Perales A J, Diago V J, Monleón-Sancho J, Grifol R, Dominguez R, Minguez J A, Monleón J
Servicio de Obstetricia, Hospital Maternal La Fe, Universitat de Valencia, Spain.
Arch Gynecol Obstet. 1994;255(3):119-23. doi: 10.1007/BF02390938.

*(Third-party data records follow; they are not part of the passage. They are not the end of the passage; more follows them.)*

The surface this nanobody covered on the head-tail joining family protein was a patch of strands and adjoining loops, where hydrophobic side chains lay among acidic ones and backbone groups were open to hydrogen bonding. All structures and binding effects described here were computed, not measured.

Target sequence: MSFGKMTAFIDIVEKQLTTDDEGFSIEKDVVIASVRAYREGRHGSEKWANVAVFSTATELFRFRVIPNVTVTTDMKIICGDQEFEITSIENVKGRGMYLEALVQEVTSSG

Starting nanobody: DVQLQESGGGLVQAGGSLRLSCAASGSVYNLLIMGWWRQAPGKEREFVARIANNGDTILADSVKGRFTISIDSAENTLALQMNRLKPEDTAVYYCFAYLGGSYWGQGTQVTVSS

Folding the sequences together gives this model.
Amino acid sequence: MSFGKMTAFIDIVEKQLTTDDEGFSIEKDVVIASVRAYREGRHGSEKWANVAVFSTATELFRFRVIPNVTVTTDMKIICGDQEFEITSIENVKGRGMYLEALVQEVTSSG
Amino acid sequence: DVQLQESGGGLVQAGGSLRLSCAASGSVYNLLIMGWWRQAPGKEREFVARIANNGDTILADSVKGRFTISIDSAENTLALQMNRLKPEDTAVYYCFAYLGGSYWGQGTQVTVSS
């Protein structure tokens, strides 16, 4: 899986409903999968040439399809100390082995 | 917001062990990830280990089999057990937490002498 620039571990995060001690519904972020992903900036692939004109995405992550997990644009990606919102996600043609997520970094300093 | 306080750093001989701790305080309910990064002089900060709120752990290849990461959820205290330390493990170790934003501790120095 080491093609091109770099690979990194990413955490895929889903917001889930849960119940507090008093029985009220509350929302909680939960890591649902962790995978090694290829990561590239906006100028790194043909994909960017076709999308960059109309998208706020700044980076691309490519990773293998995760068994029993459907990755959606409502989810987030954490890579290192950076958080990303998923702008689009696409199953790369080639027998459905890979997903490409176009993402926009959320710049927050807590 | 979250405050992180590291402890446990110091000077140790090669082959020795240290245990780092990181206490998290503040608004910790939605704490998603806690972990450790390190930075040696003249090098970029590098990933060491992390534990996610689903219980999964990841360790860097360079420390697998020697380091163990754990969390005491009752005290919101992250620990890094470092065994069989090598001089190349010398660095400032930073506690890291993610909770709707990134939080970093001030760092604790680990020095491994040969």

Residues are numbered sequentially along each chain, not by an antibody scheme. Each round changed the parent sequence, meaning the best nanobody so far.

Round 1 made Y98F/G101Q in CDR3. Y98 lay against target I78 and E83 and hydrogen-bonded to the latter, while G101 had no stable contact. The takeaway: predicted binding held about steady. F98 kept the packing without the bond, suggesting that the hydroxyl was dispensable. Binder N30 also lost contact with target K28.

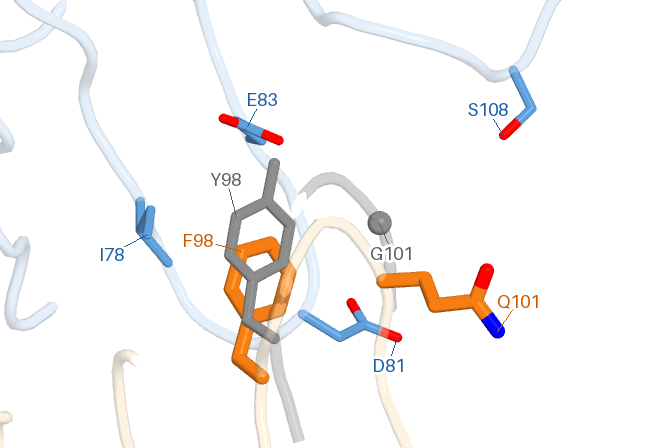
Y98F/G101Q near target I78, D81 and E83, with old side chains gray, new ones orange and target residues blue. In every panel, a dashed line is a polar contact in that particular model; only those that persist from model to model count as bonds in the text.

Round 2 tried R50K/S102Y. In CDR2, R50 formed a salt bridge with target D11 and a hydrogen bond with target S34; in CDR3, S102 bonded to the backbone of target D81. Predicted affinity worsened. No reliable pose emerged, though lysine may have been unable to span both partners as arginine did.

In a prospective study, 140 patients had an oxytocin challenge test with either a continuous or a pulsed infusion (one minute of infusion in every five minutes). Both infusion regimens had similar success rates in terms of uterine contractions (97.1 vs 98.6%). The potency ratio (pulsed versus continuous infusion) was significant at 2.7 (1.27 to 5.2), which means that more uterine activity was induced with each mU of oxytocin with pulsatile than with continuous administration. The total amount of oxytocin required to obtain three good contractions in 10 minutes was about 40% less with pulsed administration than with continuous infusion, but the test took 40 minutes longer with the pulsed than with the continuous infusion (P < 0.01).
在一项前瞻性研究中,140例患者接受了缩宫素激惹试验,采用持续输注或脉冲式输注(每5分钟输注1分钟)。两种输注方案在子宫收缩方面的成功率相似(分别为97.1%和98.6%)。效价比(脉冲式输注与持续输注)为2.7(1.27至5.2),具有显著性差异,这意味着与持续给药相比,每毫单位缩宫素脉冲式给药诱导的子宫活动更多。脉冲式给药获得10分钟内3次良好宫缩所需的缩宫素总量比持续输注少约40%,但脉冲式输注试验比持续输注试验所需时间长40分钟(P<0.01)。